WHAT NEEDS TO BE DONE
Your job here is to restate every record exactly, pictures excluded.
=== Begin Enclosure ===
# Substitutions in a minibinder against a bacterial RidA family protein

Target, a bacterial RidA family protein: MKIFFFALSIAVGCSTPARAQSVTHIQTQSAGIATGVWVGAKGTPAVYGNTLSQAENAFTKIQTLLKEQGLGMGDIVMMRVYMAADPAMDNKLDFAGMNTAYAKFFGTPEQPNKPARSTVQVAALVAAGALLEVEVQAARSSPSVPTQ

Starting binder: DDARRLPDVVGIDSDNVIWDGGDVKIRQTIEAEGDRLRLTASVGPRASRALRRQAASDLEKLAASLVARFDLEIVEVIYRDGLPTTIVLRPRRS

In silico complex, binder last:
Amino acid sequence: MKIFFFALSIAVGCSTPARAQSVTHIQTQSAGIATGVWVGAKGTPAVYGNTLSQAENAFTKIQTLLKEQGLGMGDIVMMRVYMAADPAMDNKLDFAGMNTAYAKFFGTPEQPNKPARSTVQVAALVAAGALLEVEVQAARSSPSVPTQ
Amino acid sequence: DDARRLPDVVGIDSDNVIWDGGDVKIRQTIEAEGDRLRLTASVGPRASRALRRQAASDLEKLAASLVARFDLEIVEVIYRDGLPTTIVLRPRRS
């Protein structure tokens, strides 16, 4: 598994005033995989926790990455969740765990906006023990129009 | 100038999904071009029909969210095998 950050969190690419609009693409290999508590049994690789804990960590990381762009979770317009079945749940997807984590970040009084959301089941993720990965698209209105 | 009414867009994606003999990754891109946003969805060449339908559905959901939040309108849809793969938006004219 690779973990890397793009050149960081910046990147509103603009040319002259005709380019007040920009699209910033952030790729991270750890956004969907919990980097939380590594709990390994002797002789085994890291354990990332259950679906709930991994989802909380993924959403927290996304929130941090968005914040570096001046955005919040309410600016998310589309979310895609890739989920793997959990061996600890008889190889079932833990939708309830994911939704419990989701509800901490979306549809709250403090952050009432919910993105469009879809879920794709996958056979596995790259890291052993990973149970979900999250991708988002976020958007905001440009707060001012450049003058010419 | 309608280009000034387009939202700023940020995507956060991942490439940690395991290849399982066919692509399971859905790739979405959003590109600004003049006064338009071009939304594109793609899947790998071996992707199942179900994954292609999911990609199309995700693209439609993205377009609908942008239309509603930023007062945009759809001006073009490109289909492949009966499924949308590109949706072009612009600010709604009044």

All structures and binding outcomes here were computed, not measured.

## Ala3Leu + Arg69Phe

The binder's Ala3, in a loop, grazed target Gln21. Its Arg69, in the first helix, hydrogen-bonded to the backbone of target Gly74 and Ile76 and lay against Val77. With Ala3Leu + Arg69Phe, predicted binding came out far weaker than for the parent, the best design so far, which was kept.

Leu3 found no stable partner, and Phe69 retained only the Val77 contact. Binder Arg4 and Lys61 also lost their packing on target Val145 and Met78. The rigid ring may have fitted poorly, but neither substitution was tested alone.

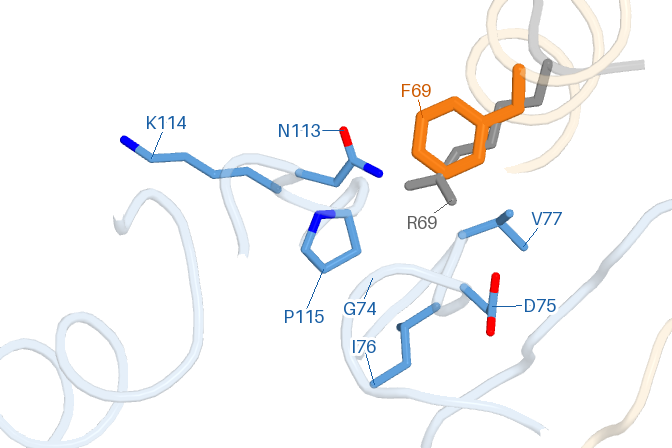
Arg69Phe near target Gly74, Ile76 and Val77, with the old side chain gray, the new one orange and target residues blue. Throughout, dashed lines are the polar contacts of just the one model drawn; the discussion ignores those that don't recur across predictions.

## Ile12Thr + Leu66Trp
=== End Enclosure ===
RESULT BELOW
# Substitutions in a minibinder against a bacterial RidA family protein

Target, a bacterial RidA family protein: MKIFFFALSIAVGCSTPARAQSVTHIQTQSAGIATGVWVGAKGTPAVYGNTLSQAENAFTKIQTLLKEQGLGMGDIVMMRVYMAADPAMDNKLDFAGMNTAYAKFFGTPEQPNKPARSTVQVAALVAAGALLEVEVQAARSSPSVPTQ

Starting binder: DDARRLPDVVGIDSDNVIWDGGDVKIRQTIEAEGDRLRLTASVGPRASRALRRQAASDLEKLAASLVARFDLEIVEVIYRDGLPTTIVLRPRRS

In silico complex, binder last:
Amino acid sequence: MKIFFFALSIAVGCSTPARAQSVTHIQTQSAGIATGVWVGAKGTPAVYGNTLSQAENAFTKIQTLLKEQGLGMGDIVMMRVYMAADPAMDNKLDFAGMNTAYAKFFGTPEQPNKPARSTVQVAALVAAGALLEVEVQAARSSPSVPTQ
Amino acid sequence: DDARRLPDVVGIDSDNVIWDGGDVKIRQTIEAEGDRLRLTASVGPRASRALRRQAASDLEKLAASLVARFDLEIVEVIYRDGLPTTIVLRPRRS
């Protein structure tokens, strides 16, 4: 598994005033995989926790990455969740765990906006023990129009 | 100038999904071009029909969210095998 950050969190690419609009693409290999508590049994690789804990960590990381762009979770317009079945749940997807984590970040009084959301089941993720990965698209209105 | 009414867009994606003999990754891109946003969805060449339908559905959901939040309108849809793969938006004219 690779973990890397793009050149960081910046990147509103603009040319002259005709380019007040920009699209910033952030790729991270750890956004969907919990980097939380590594709990390994002797002789085994890291354990990332259950679906709930991994989802909380993924959403927290996304929130941090968005914040570096001046955005919040309410600016998310589309979310895609890739989920793997959990061996600890008889190889079932833990939708309830994911939704419990989701509800901490979306549809709250403090952050009432919910993105469009879809879920794709996958056979596995790259890291052993990973149970979900999250991708988002976020958007905001440009707060001012450049003058010419 | 309608280009000034387009939202700023940020995507956060991942490439940690395991290849399982066919692509399971859905790739979405959003590109600004003049006064338009071009939304594109793609899947790998071996992707199942179900994954292609999911990609199309995700693209439609993205377009609908942008239309509603930023007062945009759809001006073009490109289909492949009966499924949308590109949706072009612009600010709604009044």

All structures and binding outcomes here were computed, not measured.

## Ala3Leu + Arg69Phe

The binder's Ala3, in a loop, grazed target Gln21. Its Arg69, in the first helix, hydrogen-bonded to the backbone of target Gly74 and Ile76 and lay against Val77. With Ala3Leu + Arg69Phe, predicted binding came out far weaker than for the parent, the best design so far, which was kept.

Leu3 found no stable partner, and Phe69 retained only the Val77 contact. Binder Arg4 and Lys61 also lost their packing on target Val145 and Met78. The rigid ring may have fitted poorly, but neither substitution was tested alone.

Arg69Phe near target Gly74, Ile76 and Val77, with the old side chain gray, the new one orange and target residues blue. Throughout, dashed lines are the polar contacts of just the one model drawn; the discussion ignores those that don't recur across predictions.

## Ile12Thr + Leu66Trp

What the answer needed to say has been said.